Madison County Coroner Marian Dunnichay announced Tuesday that the body of 23-year-old Anderson resident Jordan Michael Hutton was found collapsed in the snow about 3 p.m. in the 2800 block of North County Road 350 West. Dunnichay said the cause of death was definitely weather-related.
“He last spoke with family members Sunday night. He left home in a car, which left the road for an unexplained reason, and was found on Cross Street. He was probably trying to walk back home and succumbed to the cold,” Dunnichay said.
Dunnichay said an autopsy cannot be done for at least two days, but that Hutton definitely died because of exposure to the cold.
“We estimate he had been exposed to the elements for 30 to 36 hours,” she said.
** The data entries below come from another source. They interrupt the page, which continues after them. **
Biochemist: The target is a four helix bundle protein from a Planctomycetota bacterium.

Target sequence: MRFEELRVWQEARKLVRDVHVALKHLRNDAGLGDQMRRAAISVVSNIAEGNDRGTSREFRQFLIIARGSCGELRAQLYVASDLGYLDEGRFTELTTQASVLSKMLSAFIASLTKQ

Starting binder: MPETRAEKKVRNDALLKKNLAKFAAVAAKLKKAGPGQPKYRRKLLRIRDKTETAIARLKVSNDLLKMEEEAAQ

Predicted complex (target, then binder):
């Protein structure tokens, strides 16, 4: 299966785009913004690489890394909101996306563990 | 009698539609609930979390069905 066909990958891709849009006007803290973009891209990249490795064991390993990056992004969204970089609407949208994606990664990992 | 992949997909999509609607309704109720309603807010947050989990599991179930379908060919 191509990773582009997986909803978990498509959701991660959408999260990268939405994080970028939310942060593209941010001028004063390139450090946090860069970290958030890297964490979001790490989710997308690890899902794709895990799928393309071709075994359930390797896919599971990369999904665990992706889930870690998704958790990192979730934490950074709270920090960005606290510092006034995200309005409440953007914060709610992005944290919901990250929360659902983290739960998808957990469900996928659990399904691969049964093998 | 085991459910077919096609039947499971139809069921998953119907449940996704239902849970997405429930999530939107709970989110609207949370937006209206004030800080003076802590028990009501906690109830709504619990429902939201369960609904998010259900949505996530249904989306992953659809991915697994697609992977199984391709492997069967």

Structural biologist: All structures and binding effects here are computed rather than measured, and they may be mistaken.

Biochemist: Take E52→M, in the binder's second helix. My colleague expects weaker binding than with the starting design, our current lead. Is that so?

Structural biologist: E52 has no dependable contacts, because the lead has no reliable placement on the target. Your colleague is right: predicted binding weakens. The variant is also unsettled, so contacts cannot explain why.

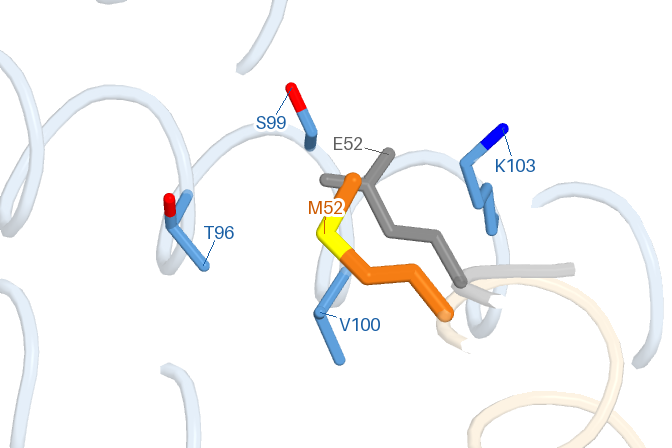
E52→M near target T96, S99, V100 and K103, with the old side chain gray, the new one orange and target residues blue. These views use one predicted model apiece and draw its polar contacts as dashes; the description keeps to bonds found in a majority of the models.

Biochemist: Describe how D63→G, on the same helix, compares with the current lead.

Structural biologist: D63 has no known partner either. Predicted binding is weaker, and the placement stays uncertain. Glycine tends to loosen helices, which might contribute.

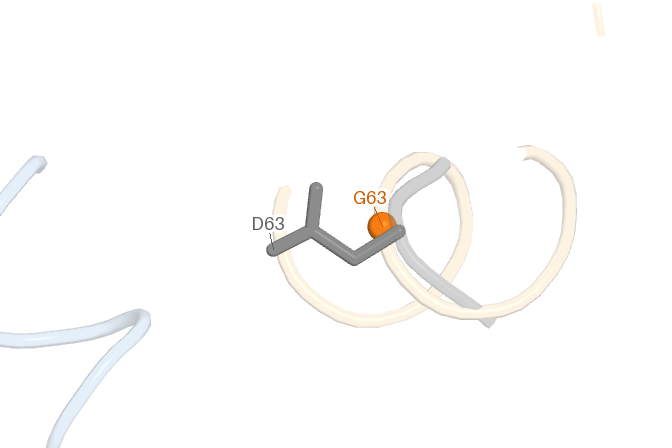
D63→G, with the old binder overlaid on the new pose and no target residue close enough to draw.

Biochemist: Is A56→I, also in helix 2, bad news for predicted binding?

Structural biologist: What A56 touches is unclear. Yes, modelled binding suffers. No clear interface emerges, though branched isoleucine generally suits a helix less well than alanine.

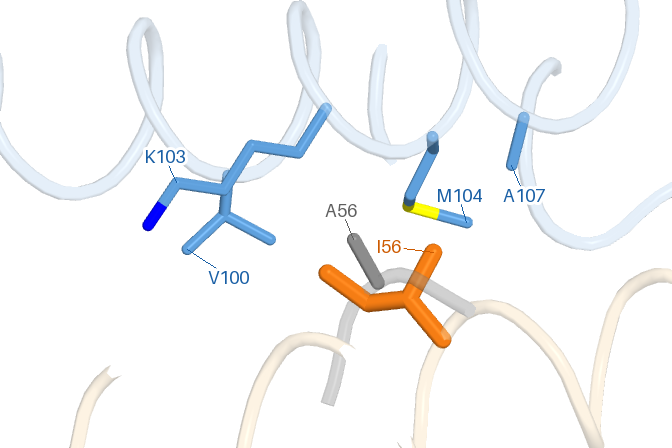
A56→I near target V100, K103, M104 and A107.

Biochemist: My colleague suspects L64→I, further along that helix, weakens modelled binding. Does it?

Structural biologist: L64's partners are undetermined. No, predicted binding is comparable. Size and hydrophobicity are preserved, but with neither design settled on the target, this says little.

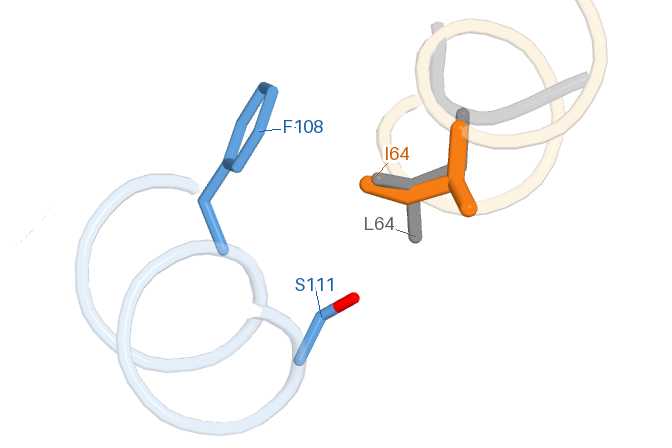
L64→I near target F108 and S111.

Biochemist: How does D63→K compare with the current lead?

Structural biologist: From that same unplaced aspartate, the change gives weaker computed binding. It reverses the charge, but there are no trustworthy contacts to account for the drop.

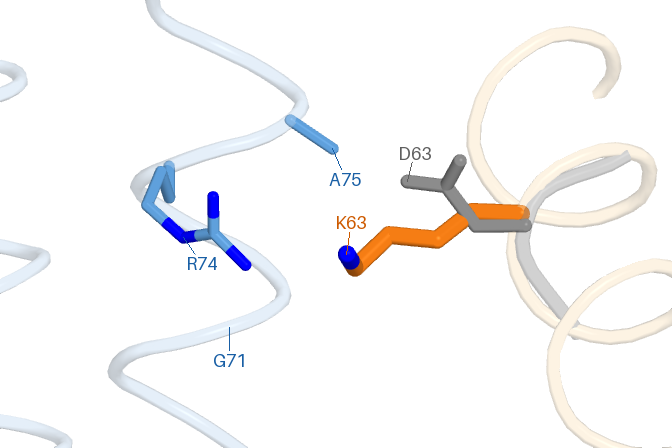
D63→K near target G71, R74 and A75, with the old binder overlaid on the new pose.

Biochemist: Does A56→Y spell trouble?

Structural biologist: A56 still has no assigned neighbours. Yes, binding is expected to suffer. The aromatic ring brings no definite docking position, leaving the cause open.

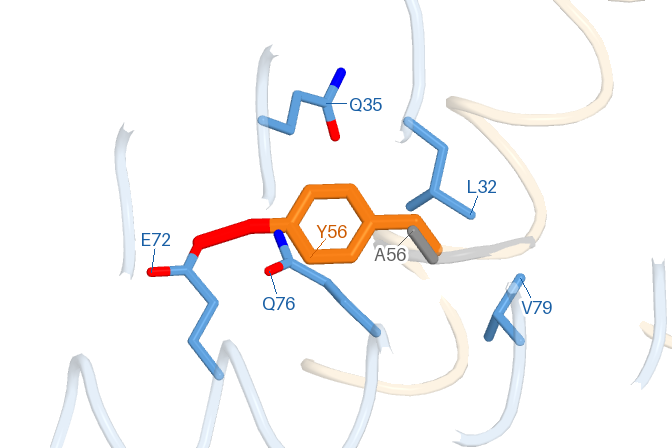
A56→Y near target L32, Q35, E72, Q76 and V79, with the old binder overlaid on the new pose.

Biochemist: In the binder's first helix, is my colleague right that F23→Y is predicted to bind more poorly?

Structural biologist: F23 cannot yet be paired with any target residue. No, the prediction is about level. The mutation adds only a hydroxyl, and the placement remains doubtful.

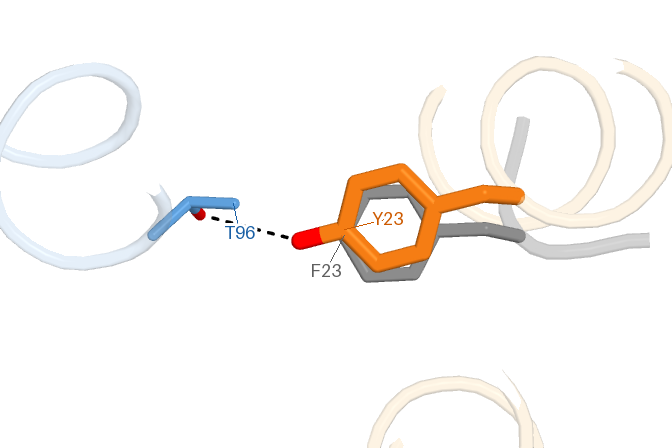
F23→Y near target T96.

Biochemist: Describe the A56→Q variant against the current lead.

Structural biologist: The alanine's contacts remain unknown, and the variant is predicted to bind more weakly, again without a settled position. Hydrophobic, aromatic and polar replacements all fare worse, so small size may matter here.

Hutton was the second storm-related death in the county since Sunday. The combination of the heavy snow and cold temperatures was also blamed for the death of 66-year-old David Garrett, who collapsed while shoveling snow. The Anderson man went outside Sunday night, and after some time, was found by his wife in the snow. He was transported to Community Hospital and pronounced dead of a heart-related issue at 6:17 p.m., according to Dunnichay.
“It was early in the evening, so it wasn’t so much the temperature as the weight of the snow and the strain on his heart,” Dunnichay said. “Unless you’re in good shape, it’s not the safest thing to be done. It’s heavier than most people think, and it was still below freezing, so that puts an extra strain on your respiratory system. I’d say it was definitely weather-related.”
A third death isn’t believed to be directly related to the weather. On Sunday, 45-year-old David Hurd of Anderson was found on a back porch enclosure at his home in the 2000 block of Fletcher Street. While the porch was cold because of the outside temperatures, Dunnichay said the death was ruled natural because Hurd had a deadly heart attack before anything weather-related could happen.
Since the start of the storm, the emergency room at St. Vincent Anderson Regional Hospital has been very busy, said St. Vincent spokeswoman Marlene Carey. The hospital has handled 11 fall injuries and one cardiac incident since the start of the storm.
In the wake of the deaths, county officials are urging residents to exercise caution, even as temperatures rise throughout the week. Madison County Emergency Management Agency spokesman Todd Harmeson said anyone who shovels snow should take regular breaks, and if you don’t need to be outside, you shouldn’t be.
Anderson Police Department spokesman Joel Sandefur said that if you go outside for any reason, you should let someone else know so they can check on you quickly.
“Even if you’re just going across the street, make sure someone knows you’re out in case you fall or get hurt. Pace yourself outside,” Sandefur said.